TASK OBJECTIVE ::
Please write back every entry exactly, character for character.

———

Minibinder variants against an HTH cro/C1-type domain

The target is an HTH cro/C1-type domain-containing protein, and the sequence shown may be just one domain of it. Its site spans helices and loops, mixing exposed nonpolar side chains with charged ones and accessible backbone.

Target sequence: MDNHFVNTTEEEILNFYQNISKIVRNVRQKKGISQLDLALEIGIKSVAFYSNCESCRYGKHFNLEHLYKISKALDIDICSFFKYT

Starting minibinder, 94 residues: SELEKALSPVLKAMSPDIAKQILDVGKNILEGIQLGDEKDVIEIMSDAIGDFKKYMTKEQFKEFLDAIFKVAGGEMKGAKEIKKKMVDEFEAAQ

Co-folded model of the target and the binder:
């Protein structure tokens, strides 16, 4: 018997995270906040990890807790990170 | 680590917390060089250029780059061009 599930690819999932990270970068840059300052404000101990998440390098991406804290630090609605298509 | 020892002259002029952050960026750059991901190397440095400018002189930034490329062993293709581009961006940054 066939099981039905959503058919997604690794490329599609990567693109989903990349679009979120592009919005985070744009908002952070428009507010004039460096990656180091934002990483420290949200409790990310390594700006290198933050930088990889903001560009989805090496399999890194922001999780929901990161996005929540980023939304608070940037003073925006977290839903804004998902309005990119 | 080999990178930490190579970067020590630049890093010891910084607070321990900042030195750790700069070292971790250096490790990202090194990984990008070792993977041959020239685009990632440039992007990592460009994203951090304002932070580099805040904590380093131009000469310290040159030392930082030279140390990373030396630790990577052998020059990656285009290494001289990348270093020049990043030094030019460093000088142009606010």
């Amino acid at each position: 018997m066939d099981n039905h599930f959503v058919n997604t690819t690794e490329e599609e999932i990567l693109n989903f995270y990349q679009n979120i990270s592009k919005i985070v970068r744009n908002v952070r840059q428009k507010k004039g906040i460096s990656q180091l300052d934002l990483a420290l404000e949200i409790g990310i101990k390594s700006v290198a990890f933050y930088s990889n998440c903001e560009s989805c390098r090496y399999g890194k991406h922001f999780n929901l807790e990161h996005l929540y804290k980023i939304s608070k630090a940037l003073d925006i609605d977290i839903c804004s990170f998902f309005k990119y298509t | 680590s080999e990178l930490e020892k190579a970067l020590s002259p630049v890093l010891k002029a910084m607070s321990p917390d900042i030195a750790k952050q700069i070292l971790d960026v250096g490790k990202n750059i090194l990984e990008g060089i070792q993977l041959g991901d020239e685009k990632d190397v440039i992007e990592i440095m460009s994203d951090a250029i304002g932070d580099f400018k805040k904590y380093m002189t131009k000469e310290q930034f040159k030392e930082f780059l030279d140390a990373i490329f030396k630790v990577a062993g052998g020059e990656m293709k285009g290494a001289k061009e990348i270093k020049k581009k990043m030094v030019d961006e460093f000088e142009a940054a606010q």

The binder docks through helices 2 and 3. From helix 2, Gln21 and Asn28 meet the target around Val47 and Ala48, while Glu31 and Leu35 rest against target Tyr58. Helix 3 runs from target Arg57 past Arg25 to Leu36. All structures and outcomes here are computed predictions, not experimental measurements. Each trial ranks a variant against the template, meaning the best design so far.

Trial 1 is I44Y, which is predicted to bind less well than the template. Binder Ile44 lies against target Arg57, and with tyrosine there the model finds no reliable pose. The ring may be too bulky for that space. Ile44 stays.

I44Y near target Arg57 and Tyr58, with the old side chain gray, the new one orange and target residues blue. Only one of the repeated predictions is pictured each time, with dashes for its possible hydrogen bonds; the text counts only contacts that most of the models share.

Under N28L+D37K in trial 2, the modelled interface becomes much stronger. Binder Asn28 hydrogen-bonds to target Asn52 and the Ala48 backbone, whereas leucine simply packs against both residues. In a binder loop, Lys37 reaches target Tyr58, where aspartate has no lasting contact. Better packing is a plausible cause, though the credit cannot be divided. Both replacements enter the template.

———

RESULT FOR THIS TASK ::
Minibinder variants against an HTH cro/C1-type domain

The target is an HTH cro/C1-type domain-containing protein, and the sequence shown may be just one domain of it. Its site spans helices and loops, mixing exposed nonpolar side chains with charged ones and accessible backbone.

Target sequence: MDNHFVNTTEEEILNFYQNISKIVRNVRQKKGISQLDLALEIGIKSVAFYSNCESCRYGKHFNLEHLYKISKALDIDICSFFKYT

Starting minibinder, 94 residues: SELEKALSPVLKAMSPDIAKQILDVGKNILEGIQLGDEKDVIEIMSDAIGDFKKYMTKEQFKEFLDAIFKVAGGEMKGAKEIKKKMVDEFEAAQ

Co-folded model of the target and the binder:
């Protein structure tokens, strides 16, 4: 018997995270906040990890807790990170 | 680590917390060089250029780059061009 599930690819999932990270970068840059300052404000101990998440390098991406804290630090609605298509 | 020892002259002029952050960026750059991901190397440095400018002189930034490329062993293709581009961006940054 066939099981039905959503058919997604690794490329599609990567693109989903990349679009979120592009919005985070744009908002952070428009507010004039460096990656180091934002990483420290949200409790990310390594700006290198933050930088990889903001560009989805090496399999890194922001999780929901990161996005929540980023939304608070940037003073925006977290839903804004998902309005990119 | 080999990178930490190579970067020590630049890093010891910084607070321990900042030195750790700069070292971790250096490790990202090194990984990008070792993977041959020239685009990632440039992007990592460009994203951090304002932070580099805040904590380093131009000469310290040159030392930082030279140390990373030396630790990577052998020059990656285009290494001289990348270093020049990043030094030019460093000088142009606010």
């Amino acid at each position: 018997m066939d099981n039905h599930f959503v058919n997604t690819t690794e490329e599609e999932i990567l693109n989903f995270y990349q679009n979120i990270s592009k919005i985070v970068r744009n908002v952070r840059q428009k507010k004039g906040i460096s990656q180091l300052d934002l990483a420290l404000e949200i409790g990310i101990k390594s700006v290198a990890f933050y930088s990889n998440c903001e560009s989805c390098r090496y399999g890194k991406h922001f999780n929901l807790e990161h996005l929540y804290k980023i939304s608070k630090a940037l003073d925006i609605d977290i839903c804004s990170f998902f309005k990119y298509t | 680590s080999e990178l930490e020892k190579a970067l020590s002259p630049v890093l010891k002029a910084m607070s321990p917390d900042i030195a750790k952050q700069i070292l971790d960026v250096g490790k990202n750059i090194l990984e990008g060089i070792q993977l041959g991901d020239e685009k990632d190397v440039i992007e990592i440095m460009s994203d951090a250029i304002g932070d580099f400018k805040k904590y380093m002189t131009k000469e310290q930034f040159k030392e930082f780059l030279d140390a990373i490329f030396k630790v990577a062993g052998g020059e990656m293709k285009g290494a001289k061009e990348i270093k020049k581009k990043m030094v030019d961006e460093f000088e142009a940054a606010q």

The binder docks through helices 2 and 3. From helix 2, Gln21 and Asn28 meet the target around Val47 and Ala48, while Glu31 and Leu35 rest against target Tyr58. Helix 3 runs from target Arg57 past Arg25 to Leu36. All structures and outcomes here are computed predictions, not experimental measurements. Each trial ranks a variant against the template, meaning the best design so far.

Trial 1 is I44Y, which is predicted to bind less well than the template. Binder Ile44 lies against target Arg57, and with tyrosine there the model finds no reliable pose. The ring may be too bulky for that space. Ile44 stays.

I44Y near target Arg57 and Tyr58, with the old side chain gray, the new one orange and target residues blue. Only one of the repeated predictions is pictured each time, with dashes for its possible hydrogen bonds; the text counts only contacts that most of the models share.

Under N28L+D37K in trial 2, the modelled interface becomes much stronger. Binder Asn28 hydrogen-bonds to target Asn52 and the Ala48 backbone, whereas leucine simply packs against both residues. In a binder loop, Lys37 reaches target Tyr58, where aspartate has no lasting contact. Better packing is a plausible cause, though the credit cannot be divided. Both replacements enter the template.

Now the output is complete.